Les Millennials.  C’est là un des grands défis de De Beers. Ces jeunes devenus adultes au tournant du XXIème siècle sont au coeur des préoccupations de l’industrie du diamant. L’obsession est récente. La Génération Y est restée longtemps (trop, selon les observateurs) négligée par le secteur. Or, ils s’avèrent plus difficiles à convaincre que leurs aînés les baby-boomers. « Les Millennials utilisent des canaux différents, font leurs propres recherches », reconnaît David Johnson. Ils ne voient pas non plus les diamants de la même façon, plus facilement attirés par les portables, les accessoires de mode ou les voyages que par les pierres précieuses. En Occident, ils gagnent aussi moins bien leur vie que leurs parents au même âge. Surtout, ils ne s’engagent plus si vite, plus si tôt. Le mariage n’est plus une priorité.

Au-delà du mariage

De Beers devait dès lors changer de stratégie. Le message de fond reste le même, assure la direction, mais l’horizon s’élargit : le diamant demeure un symbole d’amour et d’engagement, mais plus seulement par le mariage… Désormais, « les diamants sont parfaits pour marquer les grands événements de la vie », explique David Johnson. Au sein de la liste de projets pilotes établie par Bruce Cleaver, le patron de De Beers  arrivé en 2016 à la tête du groupe, certains s’adressent plus directement à la sensibilité de la génération Y aux problèmes environnementaux et à la responsabilisation des entreprises. Le producteur entend, par exemple, neutraliser les émissions carbone de ses mines d’ici à dix ans.
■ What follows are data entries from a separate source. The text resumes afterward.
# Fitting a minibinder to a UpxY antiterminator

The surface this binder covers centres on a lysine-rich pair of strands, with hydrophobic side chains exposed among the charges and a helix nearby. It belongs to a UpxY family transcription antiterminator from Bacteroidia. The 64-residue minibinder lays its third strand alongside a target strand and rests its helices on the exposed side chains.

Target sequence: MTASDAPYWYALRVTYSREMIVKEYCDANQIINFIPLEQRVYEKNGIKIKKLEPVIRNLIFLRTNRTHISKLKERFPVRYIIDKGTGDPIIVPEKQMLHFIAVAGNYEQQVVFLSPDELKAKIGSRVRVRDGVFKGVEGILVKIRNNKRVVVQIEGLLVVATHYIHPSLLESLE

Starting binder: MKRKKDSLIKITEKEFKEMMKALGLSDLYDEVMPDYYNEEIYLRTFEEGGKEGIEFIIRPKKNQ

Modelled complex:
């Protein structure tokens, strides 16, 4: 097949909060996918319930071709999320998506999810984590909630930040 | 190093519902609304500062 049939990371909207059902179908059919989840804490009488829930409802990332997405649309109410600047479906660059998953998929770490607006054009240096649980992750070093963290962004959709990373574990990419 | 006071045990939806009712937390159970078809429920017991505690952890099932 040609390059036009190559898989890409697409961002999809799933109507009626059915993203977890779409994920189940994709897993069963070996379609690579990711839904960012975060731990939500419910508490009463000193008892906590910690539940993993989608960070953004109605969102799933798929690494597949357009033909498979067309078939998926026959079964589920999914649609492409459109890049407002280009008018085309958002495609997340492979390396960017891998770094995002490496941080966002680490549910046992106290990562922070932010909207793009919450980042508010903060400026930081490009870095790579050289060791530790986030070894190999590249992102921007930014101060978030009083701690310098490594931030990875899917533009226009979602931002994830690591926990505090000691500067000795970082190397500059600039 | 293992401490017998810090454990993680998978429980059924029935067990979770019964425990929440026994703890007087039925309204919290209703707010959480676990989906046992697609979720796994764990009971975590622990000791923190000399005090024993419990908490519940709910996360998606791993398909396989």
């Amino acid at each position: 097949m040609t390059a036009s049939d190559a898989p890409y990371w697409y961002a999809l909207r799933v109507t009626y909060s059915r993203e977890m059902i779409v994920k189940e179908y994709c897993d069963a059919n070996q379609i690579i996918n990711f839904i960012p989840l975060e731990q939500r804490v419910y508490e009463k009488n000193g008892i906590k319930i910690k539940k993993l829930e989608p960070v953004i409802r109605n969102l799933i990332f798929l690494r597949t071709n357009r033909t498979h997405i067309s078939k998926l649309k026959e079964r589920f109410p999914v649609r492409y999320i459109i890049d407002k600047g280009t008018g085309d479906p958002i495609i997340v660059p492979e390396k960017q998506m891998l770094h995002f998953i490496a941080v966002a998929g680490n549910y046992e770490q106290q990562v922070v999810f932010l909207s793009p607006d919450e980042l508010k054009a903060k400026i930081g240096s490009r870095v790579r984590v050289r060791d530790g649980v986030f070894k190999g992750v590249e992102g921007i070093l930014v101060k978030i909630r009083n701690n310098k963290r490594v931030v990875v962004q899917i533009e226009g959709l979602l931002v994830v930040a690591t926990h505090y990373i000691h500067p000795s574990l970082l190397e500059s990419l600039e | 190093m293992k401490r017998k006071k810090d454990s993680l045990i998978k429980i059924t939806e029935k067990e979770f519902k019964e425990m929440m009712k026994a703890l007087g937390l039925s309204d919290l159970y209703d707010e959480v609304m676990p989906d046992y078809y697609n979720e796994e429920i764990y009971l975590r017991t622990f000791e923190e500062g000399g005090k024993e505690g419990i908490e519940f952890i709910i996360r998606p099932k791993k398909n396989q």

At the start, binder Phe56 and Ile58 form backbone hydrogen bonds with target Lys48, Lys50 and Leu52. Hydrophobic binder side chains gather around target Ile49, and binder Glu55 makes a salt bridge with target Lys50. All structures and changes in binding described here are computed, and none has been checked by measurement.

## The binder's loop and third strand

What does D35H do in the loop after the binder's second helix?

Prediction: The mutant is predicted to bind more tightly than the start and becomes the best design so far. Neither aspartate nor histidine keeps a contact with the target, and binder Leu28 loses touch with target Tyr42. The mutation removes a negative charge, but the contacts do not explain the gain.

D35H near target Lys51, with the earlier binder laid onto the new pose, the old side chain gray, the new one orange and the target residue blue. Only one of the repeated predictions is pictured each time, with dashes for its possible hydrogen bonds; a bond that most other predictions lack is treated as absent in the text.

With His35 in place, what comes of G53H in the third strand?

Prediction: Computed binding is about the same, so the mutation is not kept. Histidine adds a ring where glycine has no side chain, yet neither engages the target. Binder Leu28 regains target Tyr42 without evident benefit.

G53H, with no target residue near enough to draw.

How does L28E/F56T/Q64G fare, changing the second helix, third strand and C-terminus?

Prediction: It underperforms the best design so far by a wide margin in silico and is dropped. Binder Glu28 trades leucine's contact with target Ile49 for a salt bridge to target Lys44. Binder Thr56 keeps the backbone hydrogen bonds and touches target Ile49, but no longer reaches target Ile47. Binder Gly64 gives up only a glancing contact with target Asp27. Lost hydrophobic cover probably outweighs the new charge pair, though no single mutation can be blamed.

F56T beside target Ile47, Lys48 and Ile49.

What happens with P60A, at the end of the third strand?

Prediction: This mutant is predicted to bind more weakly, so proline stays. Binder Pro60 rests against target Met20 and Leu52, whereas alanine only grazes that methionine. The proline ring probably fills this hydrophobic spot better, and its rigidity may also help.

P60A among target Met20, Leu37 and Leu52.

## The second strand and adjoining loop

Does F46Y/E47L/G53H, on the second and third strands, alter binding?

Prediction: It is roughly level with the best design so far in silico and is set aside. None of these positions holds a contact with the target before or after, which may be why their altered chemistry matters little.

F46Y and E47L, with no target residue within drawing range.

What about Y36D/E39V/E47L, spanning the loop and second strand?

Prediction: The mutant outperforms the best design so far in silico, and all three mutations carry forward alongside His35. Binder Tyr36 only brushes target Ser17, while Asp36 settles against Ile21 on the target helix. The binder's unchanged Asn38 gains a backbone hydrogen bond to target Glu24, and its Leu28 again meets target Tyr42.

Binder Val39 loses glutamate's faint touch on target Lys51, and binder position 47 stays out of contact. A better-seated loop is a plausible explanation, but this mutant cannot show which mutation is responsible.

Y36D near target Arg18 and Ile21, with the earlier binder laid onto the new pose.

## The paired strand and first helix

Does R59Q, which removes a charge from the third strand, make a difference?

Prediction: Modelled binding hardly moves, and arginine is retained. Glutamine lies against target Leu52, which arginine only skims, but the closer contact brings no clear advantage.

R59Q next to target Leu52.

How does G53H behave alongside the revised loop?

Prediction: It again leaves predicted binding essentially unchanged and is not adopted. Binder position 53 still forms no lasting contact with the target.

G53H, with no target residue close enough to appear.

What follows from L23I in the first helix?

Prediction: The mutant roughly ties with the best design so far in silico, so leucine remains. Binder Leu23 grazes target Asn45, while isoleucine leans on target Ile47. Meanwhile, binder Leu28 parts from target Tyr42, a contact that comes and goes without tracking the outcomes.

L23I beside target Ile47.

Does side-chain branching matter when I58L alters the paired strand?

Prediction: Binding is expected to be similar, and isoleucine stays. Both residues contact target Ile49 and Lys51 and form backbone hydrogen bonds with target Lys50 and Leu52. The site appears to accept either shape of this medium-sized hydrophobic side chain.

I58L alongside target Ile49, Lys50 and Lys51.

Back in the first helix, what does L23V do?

Une manière également de répondre à la montée en puissance des pierres synthétiques. Des diamants créés de toutes pièces en laboratoire, impossibles à différencier à l’oeil nu, qui grappillent doucement des parts de marché. Ils représentent actuellement 2% de l’offre en volume, mais le chiffre pourrait grimper à 10% d’ici à 2030, estime la banque Citigroup. De Beers minimise la menace, jugeant qu’on ne peut comparer un synthétique fabriqué en quelques semaines à une pierre façonnée il y a des milliards d’années. Les analystes sont plus circonspects. « Ces diamants vont bouleverser le secteur car il y a une clientèle qui adhérera au prix, à la technologie et/ou à une approche perçue comme soucieuse de l’environnement », prévenait l’analyste spécialiste Paul Zimnisky dans une note en janvier.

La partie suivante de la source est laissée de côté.